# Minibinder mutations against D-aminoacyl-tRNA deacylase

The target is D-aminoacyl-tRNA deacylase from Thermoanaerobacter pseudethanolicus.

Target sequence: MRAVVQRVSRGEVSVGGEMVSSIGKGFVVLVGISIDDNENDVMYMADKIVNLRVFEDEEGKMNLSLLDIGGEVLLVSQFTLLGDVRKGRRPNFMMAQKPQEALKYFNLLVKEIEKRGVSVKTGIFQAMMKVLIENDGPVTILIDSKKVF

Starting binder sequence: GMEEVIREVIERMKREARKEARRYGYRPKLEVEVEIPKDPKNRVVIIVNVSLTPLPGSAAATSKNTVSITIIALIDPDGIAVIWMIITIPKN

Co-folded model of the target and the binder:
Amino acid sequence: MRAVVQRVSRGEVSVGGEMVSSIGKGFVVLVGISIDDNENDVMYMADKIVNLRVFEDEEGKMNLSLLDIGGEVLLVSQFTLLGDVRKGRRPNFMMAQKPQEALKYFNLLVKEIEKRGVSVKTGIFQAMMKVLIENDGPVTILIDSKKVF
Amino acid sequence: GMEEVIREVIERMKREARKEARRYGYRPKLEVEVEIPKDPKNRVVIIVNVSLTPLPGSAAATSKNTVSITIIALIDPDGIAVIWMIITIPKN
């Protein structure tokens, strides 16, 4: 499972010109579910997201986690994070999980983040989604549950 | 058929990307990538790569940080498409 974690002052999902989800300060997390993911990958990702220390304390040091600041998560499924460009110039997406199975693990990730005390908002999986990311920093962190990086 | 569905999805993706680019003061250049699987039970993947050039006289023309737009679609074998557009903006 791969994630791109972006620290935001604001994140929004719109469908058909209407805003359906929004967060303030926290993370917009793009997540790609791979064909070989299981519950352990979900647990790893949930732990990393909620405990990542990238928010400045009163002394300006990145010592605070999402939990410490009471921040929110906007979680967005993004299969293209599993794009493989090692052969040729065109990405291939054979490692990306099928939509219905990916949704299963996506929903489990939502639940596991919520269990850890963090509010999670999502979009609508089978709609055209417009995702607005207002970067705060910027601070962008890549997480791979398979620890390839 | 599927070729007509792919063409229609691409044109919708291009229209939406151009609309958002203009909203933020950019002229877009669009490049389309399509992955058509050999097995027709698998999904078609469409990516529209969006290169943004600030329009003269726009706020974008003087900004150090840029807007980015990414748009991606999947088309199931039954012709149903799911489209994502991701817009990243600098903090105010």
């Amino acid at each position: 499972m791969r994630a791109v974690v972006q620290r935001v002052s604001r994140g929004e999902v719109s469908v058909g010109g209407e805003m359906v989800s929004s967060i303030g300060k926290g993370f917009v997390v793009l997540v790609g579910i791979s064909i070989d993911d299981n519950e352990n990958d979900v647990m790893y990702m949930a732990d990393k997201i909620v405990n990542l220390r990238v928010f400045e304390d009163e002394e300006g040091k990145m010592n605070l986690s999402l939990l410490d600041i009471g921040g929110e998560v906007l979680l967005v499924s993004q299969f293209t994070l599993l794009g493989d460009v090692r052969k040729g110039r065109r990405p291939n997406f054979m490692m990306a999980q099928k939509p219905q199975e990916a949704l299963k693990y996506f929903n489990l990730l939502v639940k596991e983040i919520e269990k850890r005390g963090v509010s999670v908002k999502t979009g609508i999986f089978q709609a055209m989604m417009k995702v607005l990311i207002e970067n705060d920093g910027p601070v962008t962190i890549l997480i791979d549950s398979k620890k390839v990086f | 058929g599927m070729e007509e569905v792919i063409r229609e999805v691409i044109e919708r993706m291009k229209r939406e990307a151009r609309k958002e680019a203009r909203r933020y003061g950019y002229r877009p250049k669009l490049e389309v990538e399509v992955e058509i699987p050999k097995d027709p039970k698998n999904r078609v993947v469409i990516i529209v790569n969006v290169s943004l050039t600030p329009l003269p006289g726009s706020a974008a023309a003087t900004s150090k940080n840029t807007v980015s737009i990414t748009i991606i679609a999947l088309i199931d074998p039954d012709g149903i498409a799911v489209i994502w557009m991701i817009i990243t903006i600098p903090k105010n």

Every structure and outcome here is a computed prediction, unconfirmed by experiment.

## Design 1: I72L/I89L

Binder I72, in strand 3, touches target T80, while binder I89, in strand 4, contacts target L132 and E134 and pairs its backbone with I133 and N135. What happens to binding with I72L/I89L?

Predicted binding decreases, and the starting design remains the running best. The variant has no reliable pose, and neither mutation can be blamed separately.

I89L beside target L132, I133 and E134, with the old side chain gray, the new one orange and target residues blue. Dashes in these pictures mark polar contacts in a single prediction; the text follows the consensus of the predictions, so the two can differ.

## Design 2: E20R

*WORK INSTRUCTIONS*. Provide all the records again, word for word.

*EXERCISE RESPONSE*.
# Minibinder mutations against D-aminoacyl-tRNA deacylase

The target is D-aminoacyl-tRNA deacylase from Thermoanaerobacter pseudethanolicus.

Target sequence: MRAVVQRVSRGEVSVGGEMVSSIGKGFVVLVGISIDDNENDVMYMADKIVNLRVFEDEEGKMNLSLLDIGGEVLLVSQFTLLGDVRKGRRPNFMMAQKPQEALKYFNLLVKEIEKRGVSVKTGIFQAMMKVLIENDGPVTILIDSKKVF

Starting binder sequence: GMEEVIREVIERMKREARKEARRYGYRPKLEVEVEIPKDPKNRVVIIVNVSLTPLPGSAAATSKNTVSITIIALIDPDGIAVIWMIITIPKN

Co-folded model of the target and the binder:
Amino acid sequence: MRAVVQRVSRGEVSVGGEMVSSIGKGFVVLVGISIDDNENDVMYMADKIVNLRVFEDEEGKMNLSLLDIGGEVLLVSQFTLLGDVRKGRRPNFMMAQKPQEALKYFNLLVKEIEKRGVSVKTGIFQAMMKVLIENDGPVTILIDSKKVF
Amino acid sequence: GMEEVIREVIERMKREARKEARRYGYRPKLEVEVEIPKDPKNRVVIIVNVSLTPLPGSAAATSKNTVSITIIALIDPDGIAVIWMIITIPKN
């Protein structure tokens, strides 16, 4: 499972010109579910997201986690994070999980983040989604549950 | 058929990307990538790569940080498409 974690002052999902989800300060997390993911990958990702220390304390040091600041998560499924460009110039997406199975693990990730005390908002999986990311920093962190990086 | 569905999805993706680019003061250049699987039970993947050039006289023309737009679609074998557009903006 791969994630791109972006620290935001604001994140929004719109469908058909209407805003359906929004967060303030926290993370917009793009997540790609791979064909070989299981519950352990979900647990790893949930732990990393909620405990990542990238928010400045009163002394300006990145010592605070999402939990410490009471921040929110906007979680967005993004299969293209599993794009493989090692052969040729065109990405291939054979490692990306099928939509219905990916949704299963996506929903489990939502639940596991919520269990850890963090509010999670999502979009609508089978709609055209417009995702607005207002970067705060910027601070962008890549997480791979398979620890390839 | 599927070729007509792919063409229609691409044109919708291009229209939406151009609309958002203009909203933020950019002229877009669009490049389309399509992955058509050999097995027709698998999904078609469409990516529209969006290169943004600030329009003269726009706020974008003087900004150090840029807007980015990414748009991606999947088309199931039954012709149903799911489209994502991701817009990243600098903090105010």
């Amino acid at each position: 499972m791969r994630a791109v974690v972006q620290r935001v002052s604001r994140g929004e999902v719109s469908v058909g010109g209407e805003m359906v989800s929004s967060i303030g300060k926290g993370f917009v997390v793009l997540v790609g579910i791979s064909i070989d993911d299981n519950e352990n990958d979900v647990m790893y990702m949930a732990d990393k997201i909620v405990n990542l220390r990238v928010f400045e304390d009163e002394e300006g040091k990145m010592n605070l986690s999402l939990l410490d600041i009471g921040g929110e998560v906007l979680l967005v499924s993004q299969f293209t994070l599993l794009g493989d460009v090692r052969k040729g110039r065109r990405p291939n997406f054979m490692m990306a999980q099928k939509p219905q199975e990916a949704l299963k693990y996506f929903n489990l990730l939502v639940k596991e983040i919520e269990k850890r005390g963090v509010s999670v908002k999502t979009g609508i999986f089978q709609a055209m989604m417009k995702v607005l990311i207002e970067n705060d920093g910027p601070v962008t962190i890549l997480i791979d549950s398979k620890k390839v990086f | 058929g599927m070729e007509e569905v792919i063409r229609e999805v691409i044109e919708r993706m291009k229209r939406e990307a151009r609309k958002e680019a203009r909203r933020y003061g950019y002229r877009p250049k669009l490049e389309v990538e399509v992955e058509i699987p050999k097995d027709p039970k698998n999904r078609v993947v469409i990516i529209v790569n969006v290169s943004l050039t600030p329009l003269p006289g726009s706020a974008a023309a003087t900004s150090k940080n840029t807007v980015s737009i990414t748009i991606i679609a999947l088309i199931d074998p039954d012709g149903i498409a799911v489209i994502w557009m991701i817009i990243t903006i600098p903090k105010n």

Every structure and outcome here is a computed prediction, unconfirmed by experiment.

## Design 1: I72L/I89L

Binder I72, in strand 3, touches target T80, while binder I89, in strand 4, contacts target L132 and E134 and pairs its backbone with I133 and N135. What happens to binding with I72L/I89L?

Predicted binding decreases, and the starting design remains the running best. The variant has no reliable pose, and neither mutation can be blamed separately.

I89L beside target L132, I133 and E134, with the old side chain gray, the new one orange and target residues blue. Dashes in these pictures mark polar contacts in a single prediction; the text follows the consensus of the predictions, so the two can differ.

## Design 2: E20R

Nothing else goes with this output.